**ACTION ITEM**: The entries below are to be transcribed in full, without their images.

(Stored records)

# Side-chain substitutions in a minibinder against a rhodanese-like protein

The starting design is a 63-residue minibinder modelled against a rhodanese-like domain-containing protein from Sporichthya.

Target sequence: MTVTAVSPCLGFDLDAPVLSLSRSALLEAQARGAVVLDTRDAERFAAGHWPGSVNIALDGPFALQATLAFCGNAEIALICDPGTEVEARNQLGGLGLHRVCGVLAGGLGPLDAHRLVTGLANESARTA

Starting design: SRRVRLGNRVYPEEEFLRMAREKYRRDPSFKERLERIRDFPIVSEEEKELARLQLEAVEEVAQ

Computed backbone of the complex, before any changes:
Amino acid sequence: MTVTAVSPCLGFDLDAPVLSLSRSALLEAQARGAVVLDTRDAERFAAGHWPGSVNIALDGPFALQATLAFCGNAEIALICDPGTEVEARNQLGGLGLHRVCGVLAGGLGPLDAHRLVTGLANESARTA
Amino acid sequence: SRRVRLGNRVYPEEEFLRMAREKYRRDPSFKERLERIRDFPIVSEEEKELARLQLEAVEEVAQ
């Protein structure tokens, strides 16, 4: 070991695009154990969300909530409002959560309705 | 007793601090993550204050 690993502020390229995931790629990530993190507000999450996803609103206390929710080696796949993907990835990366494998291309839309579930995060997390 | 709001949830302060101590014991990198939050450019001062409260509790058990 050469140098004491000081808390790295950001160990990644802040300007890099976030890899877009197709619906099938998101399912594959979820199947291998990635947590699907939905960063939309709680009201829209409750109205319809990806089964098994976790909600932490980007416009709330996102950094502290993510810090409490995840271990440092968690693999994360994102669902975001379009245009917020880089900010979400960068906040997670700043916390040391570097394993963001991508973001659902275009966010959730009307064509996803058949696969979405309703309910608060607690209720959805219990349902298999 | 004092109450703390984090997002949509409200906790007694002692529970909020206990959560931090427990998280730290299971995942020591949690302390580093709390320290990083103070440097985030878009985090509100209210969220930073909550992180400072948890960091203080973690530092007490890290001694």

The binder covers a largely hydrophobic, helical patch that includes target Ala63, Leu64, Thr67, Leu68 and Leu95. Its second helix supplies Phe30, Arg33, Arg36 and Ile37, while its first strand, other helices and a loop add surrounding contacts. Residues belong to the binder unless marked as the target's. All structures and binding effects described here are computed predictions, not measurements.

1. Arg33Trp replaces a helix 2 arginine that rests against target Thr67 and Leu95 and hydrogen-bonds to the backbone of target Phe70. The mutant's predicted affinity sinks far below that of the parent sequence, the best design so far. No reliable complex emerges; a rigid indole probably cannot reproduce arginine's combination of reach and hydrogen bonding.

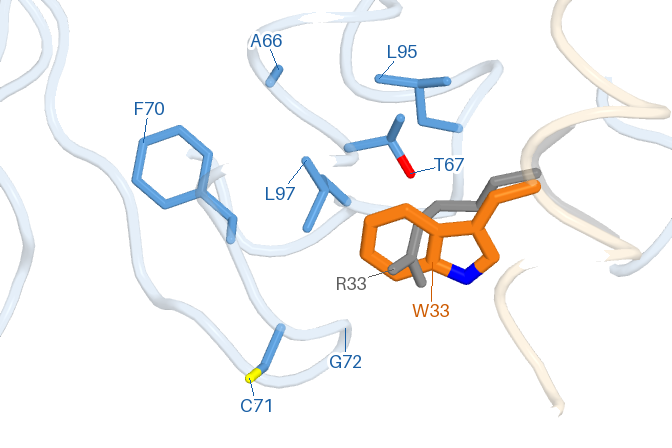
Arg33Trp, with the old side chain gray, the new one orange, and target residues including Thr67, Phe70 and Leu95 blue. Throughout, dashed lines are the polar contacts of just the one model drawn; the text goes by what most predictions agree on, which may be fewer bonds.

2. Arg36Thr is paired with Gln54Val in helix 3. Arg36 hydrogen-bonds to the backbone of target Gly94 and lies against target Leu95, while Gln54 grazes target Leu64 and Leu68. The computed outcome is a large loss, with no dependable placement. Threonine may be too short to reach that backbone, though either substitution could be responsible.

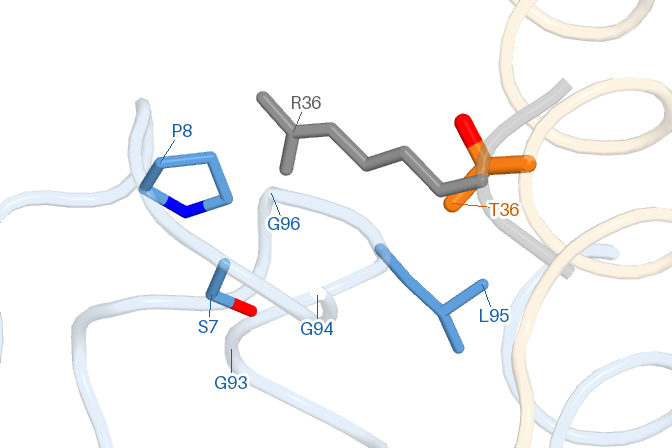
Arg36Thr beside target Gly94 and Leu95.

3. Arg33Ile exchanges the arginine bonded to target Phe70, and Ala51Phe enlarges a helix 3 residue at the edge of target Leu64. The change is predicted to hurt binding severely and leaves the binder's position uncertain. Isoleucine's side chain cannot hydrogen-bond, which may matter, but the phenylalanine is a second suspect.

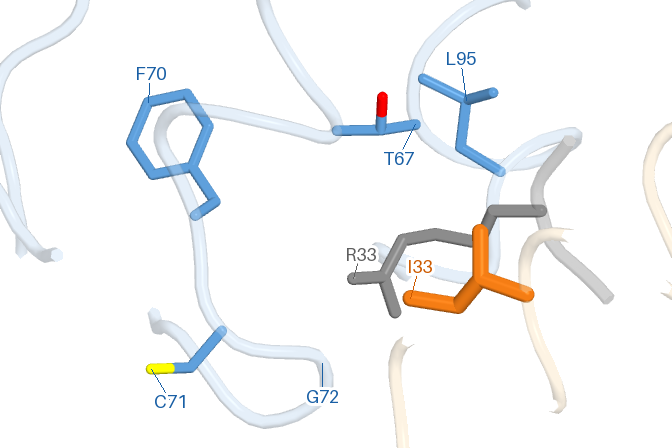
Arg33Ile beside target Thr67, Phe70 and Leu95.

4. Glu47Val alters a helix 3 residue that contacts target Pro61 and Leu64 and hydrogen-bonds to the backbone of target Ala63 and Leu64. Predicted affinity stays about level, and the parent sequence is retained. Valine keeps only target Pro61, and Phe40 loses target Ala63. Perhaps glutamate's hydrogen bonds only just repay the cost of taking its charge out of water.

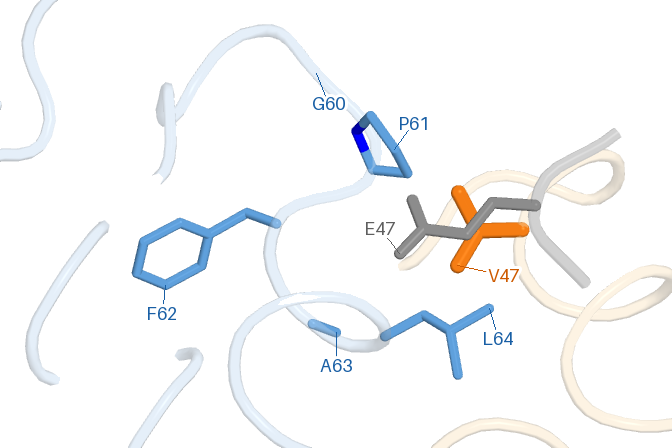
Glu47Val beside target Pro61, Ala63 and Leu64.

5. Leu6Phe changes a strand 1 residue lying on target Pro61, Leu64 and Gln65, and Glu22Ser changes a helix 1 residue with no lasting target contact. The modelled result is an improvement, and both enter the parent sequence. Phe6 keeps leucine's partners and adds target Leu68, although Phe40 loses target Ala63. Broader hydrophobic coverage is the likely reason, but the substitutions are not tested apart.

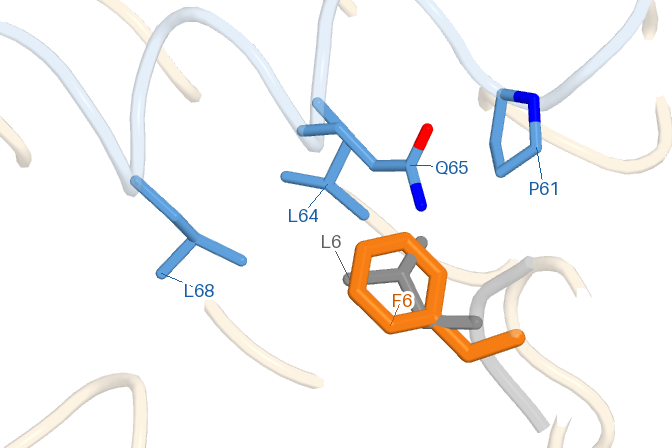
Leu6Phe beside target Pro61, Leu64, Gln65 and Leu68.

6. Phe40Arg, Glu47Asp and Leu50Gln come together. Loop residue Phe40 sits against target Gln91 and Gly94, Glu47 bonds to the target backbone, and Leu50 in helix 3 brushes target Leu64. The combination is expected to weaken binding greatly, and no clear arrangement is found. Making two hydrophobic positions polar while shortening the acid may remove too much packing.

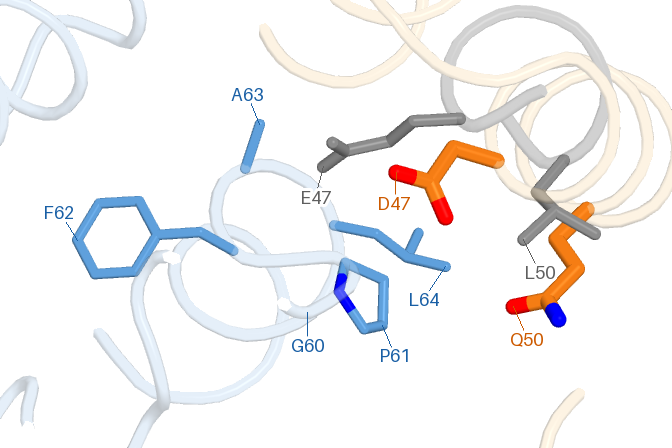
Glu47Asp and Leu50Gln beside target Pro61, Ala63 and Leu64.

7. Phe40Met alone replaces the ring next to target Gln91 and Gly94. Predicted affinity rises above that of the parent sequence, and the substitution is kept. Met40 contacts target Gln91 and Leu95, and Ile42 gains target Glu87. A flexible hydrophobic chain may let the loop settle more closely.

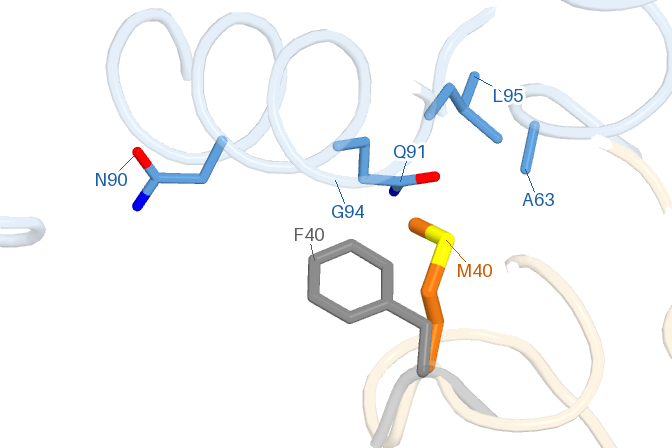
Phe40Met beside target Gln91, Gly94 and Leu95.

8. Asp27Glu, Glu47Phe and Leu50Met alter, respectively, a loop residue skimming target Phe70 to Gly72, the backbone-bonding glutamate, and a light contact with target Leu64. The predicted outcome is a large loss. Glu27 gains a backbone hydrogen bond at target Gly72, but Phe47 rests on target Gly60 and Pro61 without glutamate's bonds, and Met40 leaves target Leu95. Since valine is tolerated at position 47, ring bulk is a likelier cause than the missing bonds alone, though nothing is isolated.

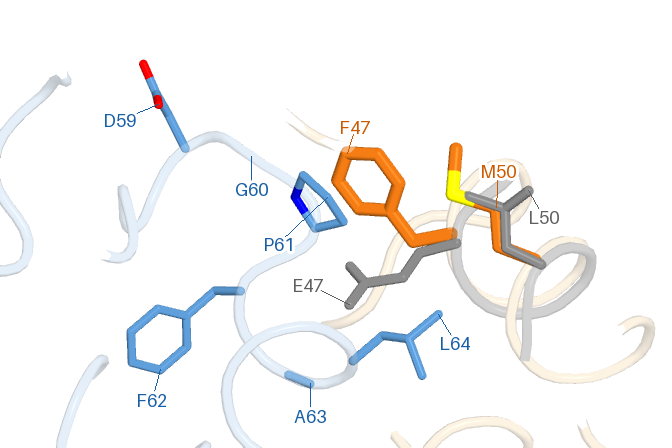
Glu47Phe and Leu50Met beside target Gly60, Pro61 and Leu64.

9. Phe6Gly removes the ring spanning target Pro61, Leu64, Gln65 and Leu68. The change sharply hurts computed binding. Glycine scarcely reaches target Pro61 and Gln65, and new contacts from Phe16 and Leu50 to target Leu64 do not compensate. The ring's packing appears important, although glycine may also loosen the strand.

**ANSWER SECTION**:
# Side-chain substitutions in a minibinder against a rhodanese-like protein

The starting design is a 63-residue minibinder modelled against a rhodanese-like domain-containing protein from Sporichthya.

Target sequence: MTVTAVSPCLGFDLDAPVLSLSRSALLEAQARGAVVLDTRDAERFAAGHWPGSVNIALDGPFALQATLAFCGNAEIALICDPGTEVEARNQLGGLGLHRVCGVLAGGLGPLDAHRLVTGLANESARTA

Starting design: SRRVRLGNRVYPEEEFLRMAREKYRRDPSFKERLERIRDFPIVSEEEKELARLQLEAVEEVAQ

Computed backbone of the complex, before any changes:
Amino acid sequence: MTVTAVSPCLGFDLDAPVLSLSRSALLEAQARGAVVLDTRDAERFAAGHWPGSVNIALDGPFALQATLAFCGNAEIALICDPGTEVEARNQLGGLGLHRVCGVLAGGLGPLDAHRLVTGLANESARTA
Amino acid sequence: SRRVRLGNRVYPEEEFLRMAREKYRRDPSFKERLERIRDFPIVSEEEKELARLQLEAVEEVAQ
């Protein structure tokens, strides 16, 4: 070991695009154990969300909530409002959560309705 | 007793601090993550204050 690993502020390229995931790629990530993190507000999450996803609103206390929710080696796949993907990835990366494998291309839309579930995060997390 | 709001949830302060101590014991990198939050450019001062409260509790058990 050469140098004491000081808390790295950001160990990644802040300007890099976030890899877009197709619906099938998101399912594959979820199947291998990635947590699907939905960063939309709680009201829209409750109205319809990806089964098994976790909600932490980007416009709330996102950094502290993510810090409490995840271990440092968690693999994360994102669902975001379009245009917020880089900010979400960068906040997670700043916390040391570097394993963001991508973001659902275009966010959730009307064509996803058949696969979405309703309910608060607690209720959805219990349902298999 | 004092109450703390984090997002949509409200906790007694002692529970909020206990959560931090427990998280730290299971995942020591949690302390580093709390320290990083103070440097985030878009985090509100209210969220930073909550992180400072948890960091203080973690530092007490890290001694």

The binder covers a largely hydrophobic, helical patch that includes target Ala63, Leu64, Thr67, Leu68 and Leu95. Its second helix supplies Phe30, Arg33, Arg36 and Ile37, while its first strand, other helices and a loop add surrounding contacts. Residues belong to the binder unless marked as the target's. All structures and binding effects described here are computed predictions, not measurements.

1. Arg33Trp replaces a helix 2 arginine that rests against target Thr67 and Leu95 and hydrogen-bonds to the backbone of target Phe70. The mutant's predicted affinity sinks far below that of the parent sequence, the best design so far. No reliable complex emerges; a rigid indole probably cannot reproduce arginine's combination of reach and hydrogen bonding.

Arg33Trp, with the old side chain gray, the new one orange, and target residues including Thr67, Phe70 and Leu95 blue. Throughout, dashed lines are the polar contacts of just the one model drawn; the text goes by what most predictions agree on, which may be fewer bonds.

2. Arg36Thr is paired with Gln54Val in helix 3. Arg36 hydrogen-bonds to the backbone of target Gly94 and lies against target Leu95, while Gln54 grazes target Leu64 and Leu68. The computed outcome is a large loss, with no dependable placement. Threonine may be too short to reach that backbone, though either substitution could be responsible.

Arg36Thr beside target Gly94 and Leu95.

3. Arg33Ile exchanges the arginine bonded to target Phe70, and Ala51Phe enlarges a helix 3 residue at the edge of target Leu64. The change is predicted to hurt binding severely and leaves the binder's position uncertain. Isoleucine's side chain cannot hydrogen-bond, which may matter, but the phenylalanine is a second suspect.

Arg33Ile beside target Thr67, Phe70 and Leu95.

4. Glu47Val alters a helix 3 residue that contacts target Pro61 and Leu64 and hydrogen-bonds to the backbone of target Ala63 and Leu64. Predicted affinity stays about level, and the parent sequence is retained. Valine keeps only target Pro61, and Phe40 loses target Ala63. Perhaps glutamate's hydrogen bonds only just repay the cost of taking its charge out of water.

Glu47Val beside target Pro61, Ala63 and Leu64.

5. Leu6Phe changes a strand 1 residue lying on target Pro61, Leu64 and Gln65, and Glu22Ser changes a helix 1 residue with no lasting target contact. The modelled result is an improvement, and both enter the parent sequence. Phe6 keeps leucine's partners and adds target Leu68, although Phe40 loses target Ala63. Broader hydrophobic coverage is the likely reason, but the substitutions are not tested apart.

Leu6Phe beside target Pro61, Leu64, Gln65 and Leu68.

6. Phe40Arg, Glu47Asp and Leu50Gln come together. Loop residue Phe40 sits against target Gln91 and Gly94, Glu47 bonds to the target backbone, and Leu50 in helix 3 brushes target Leu64. The combination is expected to weaken binding greatly, and no clear arrangement is found. Making two hydrophobic positions polar while shortening the acid may remove too much packing.

Glu47Asp and Leu50Gln beside target Pro61, Ala63 and Leu64.

7. Phe40Met alone replaces the ring next to target Gln91 and Gly94. Predicted affinity rises above that of the parent sequence, and the substitution is kept. Met40 contacts target Gln91 and Leu95, and Ile42 gains target Glu87. A flexible hydrophobic chain may let the loop settle more closely.

Phe40Met beside target Gln91, Gly94 and Leu95.

8. Asp27Glu, Glu47Phe and Leu50Met alter, respectively, a loop residue skimming target Phe70 to Gly72, the backbone-bonding glutamate, and a light contact with target Leu64. The predicted outcome is a large loss. Glu27 gains a backbone hydrogen bond at target Gly72, but Phe47 rests on target Gly60 and Pro61 without glutamate's bonds, and Met40 leaves target Leu95. Since valine is tolerated at position 47, ring bulk is a likelier cause than the missing bonds alone, though nothing is isolated.

Glu47Phe and Leu50Met beside target Gly60, Pro61 and Leu64.

9. Phe6Gly removes the ring spanning target Pro61, Leu64, Gln65 and Leu68. The change sharply hurts computed binding. Glycine scarcely reaches target Pro61 and Gln65, and new contacts from Phe16 and Leu50 to target Leu64 do not compensate. The ring's packing appears important, although glycine may also loosen the strand.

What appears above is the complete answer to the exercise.